**Records shown:**
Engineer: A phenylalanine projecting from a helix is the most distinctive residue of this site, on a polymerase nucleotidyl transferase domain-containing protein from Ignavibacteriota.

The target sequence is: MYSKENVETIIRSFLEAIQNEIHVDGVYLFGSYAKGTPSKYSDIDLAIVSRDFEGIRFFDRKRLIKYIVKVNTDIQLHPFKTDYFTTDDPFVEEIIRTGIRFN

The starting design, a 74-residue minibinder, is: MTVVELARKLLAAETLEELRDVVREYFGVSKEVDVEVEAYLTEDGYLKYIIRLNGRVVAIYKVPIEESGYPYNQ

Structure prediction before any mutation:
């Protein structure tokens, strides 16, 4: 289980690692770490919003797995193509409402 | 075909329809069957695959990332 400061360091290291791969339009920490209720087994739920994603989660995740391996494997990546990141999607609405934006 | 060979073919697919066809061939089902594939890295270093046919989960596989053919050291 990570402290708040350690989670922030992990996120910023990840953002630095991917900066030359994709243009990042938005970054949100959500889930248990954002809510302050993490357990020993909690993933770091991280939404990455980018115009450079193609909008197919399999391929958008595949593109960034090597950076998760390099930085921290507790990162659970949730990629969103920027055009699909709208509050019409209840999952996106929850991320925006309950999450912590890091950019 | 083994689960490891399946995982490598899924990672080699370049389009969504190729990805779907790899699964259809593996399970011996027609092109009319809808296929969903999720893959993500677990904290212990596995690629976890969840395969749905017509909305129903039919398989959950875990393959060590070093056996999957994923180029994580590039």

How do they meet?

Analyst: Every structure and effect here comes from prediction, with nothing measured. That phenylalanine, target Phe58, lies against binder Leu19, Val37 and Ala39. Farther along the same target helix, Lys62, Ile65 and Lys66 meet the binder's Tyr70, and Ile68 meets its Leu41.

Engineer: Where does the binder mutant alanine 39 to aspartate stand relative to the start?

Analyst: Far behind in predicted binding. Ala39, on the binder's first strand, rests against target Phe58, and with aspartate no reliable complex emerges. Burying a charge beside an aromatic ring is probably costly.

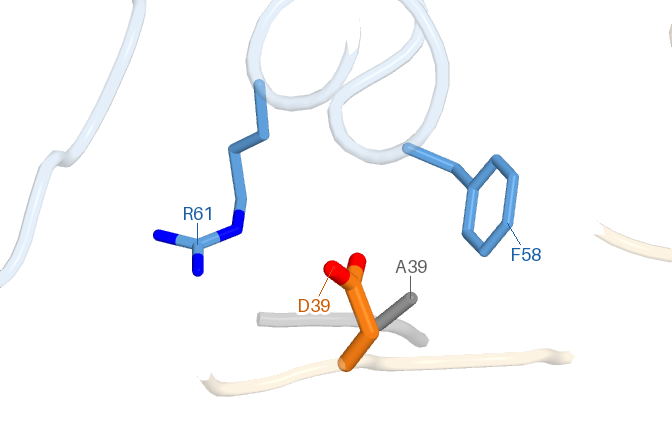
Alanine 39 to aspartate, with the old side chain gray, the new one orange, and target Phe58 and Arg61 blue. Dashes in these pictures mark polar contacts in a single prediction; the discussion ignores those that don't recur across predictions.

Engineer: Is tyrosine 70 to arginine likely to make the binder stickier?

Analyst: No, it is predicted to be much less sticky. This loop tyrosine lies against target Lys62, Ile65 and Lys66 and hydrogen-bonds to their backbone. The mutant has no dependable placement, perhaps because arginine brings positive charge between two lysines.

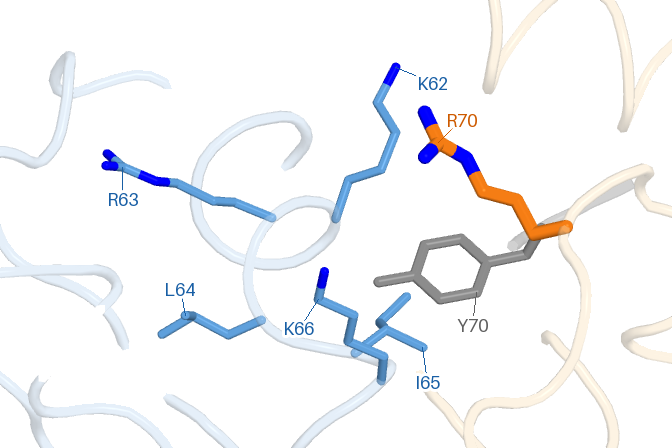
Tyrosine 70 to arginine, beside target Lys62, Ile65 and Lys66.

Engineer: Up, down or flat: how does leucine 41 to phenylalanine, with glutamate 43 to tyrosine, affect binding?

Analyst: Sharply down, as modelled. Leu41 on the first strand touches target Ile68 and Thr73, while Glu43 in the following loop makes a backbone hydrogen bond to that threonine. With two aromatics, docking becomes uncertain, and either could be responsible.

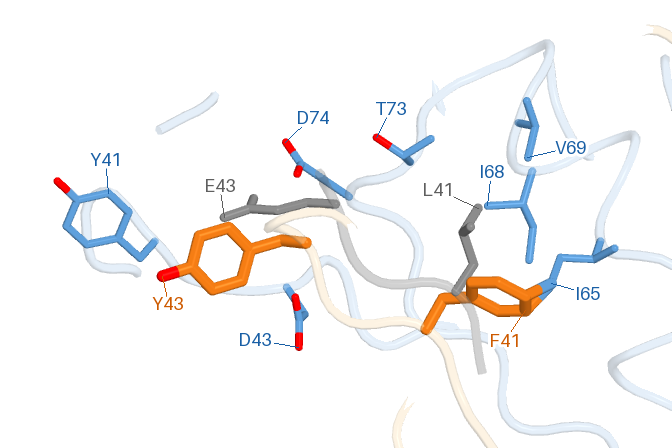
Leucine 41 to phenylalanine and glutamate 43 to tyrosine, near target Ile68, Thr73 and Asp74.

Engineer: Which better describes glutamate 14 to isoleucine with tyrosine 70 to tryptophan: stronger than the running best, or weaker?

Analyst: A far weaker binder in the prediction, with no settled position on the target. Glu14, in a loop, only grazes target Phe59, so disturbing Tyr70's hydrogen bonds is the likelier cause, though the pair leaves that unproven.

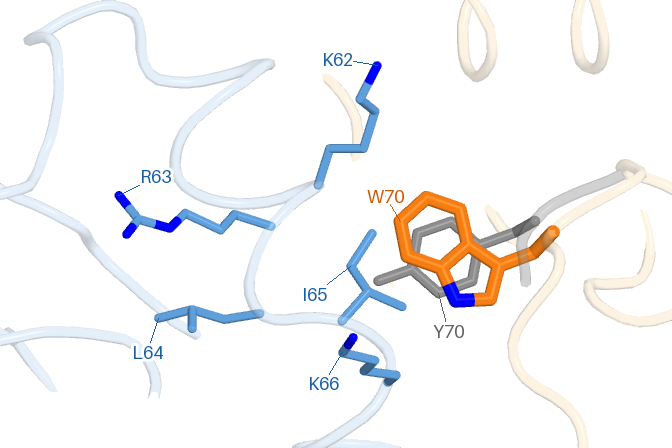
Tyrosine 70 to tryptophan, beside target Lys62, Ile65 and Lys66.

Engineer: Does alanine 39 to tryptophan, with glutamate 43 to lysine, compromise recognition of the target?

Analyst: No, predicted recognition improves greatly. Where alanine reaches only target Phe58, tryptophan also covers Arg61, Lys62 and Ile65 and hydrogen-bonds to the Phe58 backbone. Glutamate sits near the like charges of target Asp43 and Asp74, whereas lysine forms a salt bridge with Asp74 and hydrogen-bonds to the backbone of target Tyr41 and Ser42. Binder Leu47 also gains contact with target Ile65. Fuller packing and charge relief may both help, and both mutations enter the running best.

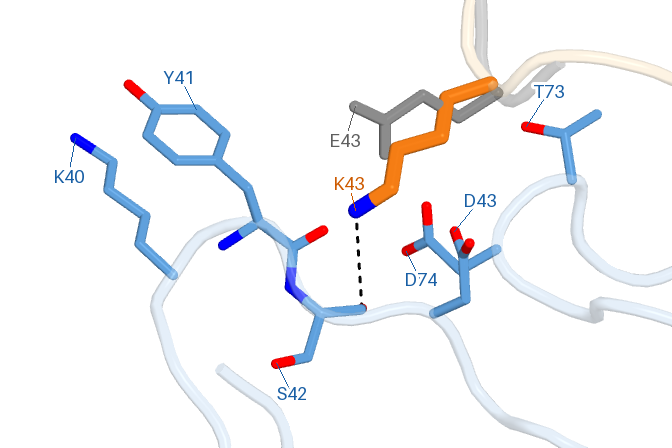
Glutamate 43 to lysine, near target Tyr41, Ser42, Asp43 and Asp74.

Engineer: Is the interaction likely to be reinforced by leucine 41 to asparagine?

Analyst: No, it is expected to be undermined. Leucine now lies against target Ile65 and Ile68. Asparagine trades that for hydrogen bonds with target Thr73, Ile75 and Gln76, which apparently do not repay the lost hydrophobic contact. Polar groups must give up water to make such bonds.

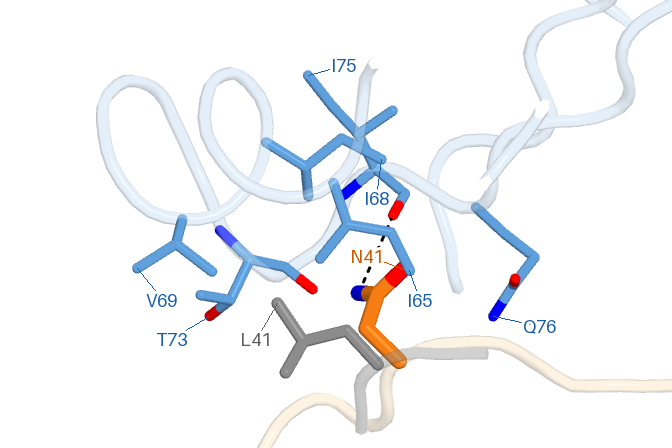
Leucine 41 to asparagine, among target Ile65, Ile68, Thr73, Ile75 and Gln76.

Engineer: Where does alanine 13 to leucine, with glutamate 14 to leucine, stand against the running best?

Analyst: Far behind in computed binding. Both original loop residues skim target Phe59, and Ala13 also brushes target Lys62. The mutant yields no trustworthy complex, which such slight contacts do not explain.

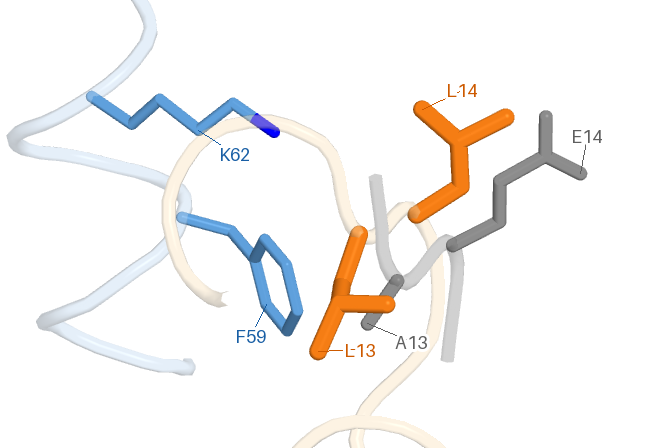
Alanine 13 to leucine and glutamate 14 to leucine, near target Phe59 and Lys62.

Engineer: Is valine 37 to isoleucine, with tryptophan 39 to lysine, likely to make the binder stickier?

**Exercise prompt:**
Pictures are to be omitted from the copy, and only the lines from the one containing "Glutamate 43 to lysine, near" through the final line of the listing above are to be written out exactly.

**Answer for the task:**
Glutamate 43 to lysine, near target Tyr41, Ser42, Asp43 and Asp74.

Engineer: Is the interaction likely to be reinforced by leucine 41 to asparagine?

Analyst: No, it is expected to be undermined. Leucine now lies against target Ile65 and Ile68. Asparagine trades that for hydrogen bonds with target Thr73, Ile75 and Gln76, which apparently do not repay the lost hydrophobic contact. Polar groups must give up water to make such bonds.

Leucine 41 to asparagine, among target Ile65, Ile68, Thr73, Ile75 and Gln76.

Engineer: Where does alanine 13 to leucine, with glutamate 14 to leucine, stand against the running best?

Analyst: Far behind in computed binding. Both original loop residues skim target Phe59, and Ala13 also brushes target Lys62. The mutant yields no trustworthy complex, which such slight contacts do not explain.

Alanine 13 to leucine and glutamate 14 to leucine, near target Phe59 and Lys62.

Engineer: Is valine 37 to isoleucine, with tryptophan 39 to lysine, likely to make the binder stickier?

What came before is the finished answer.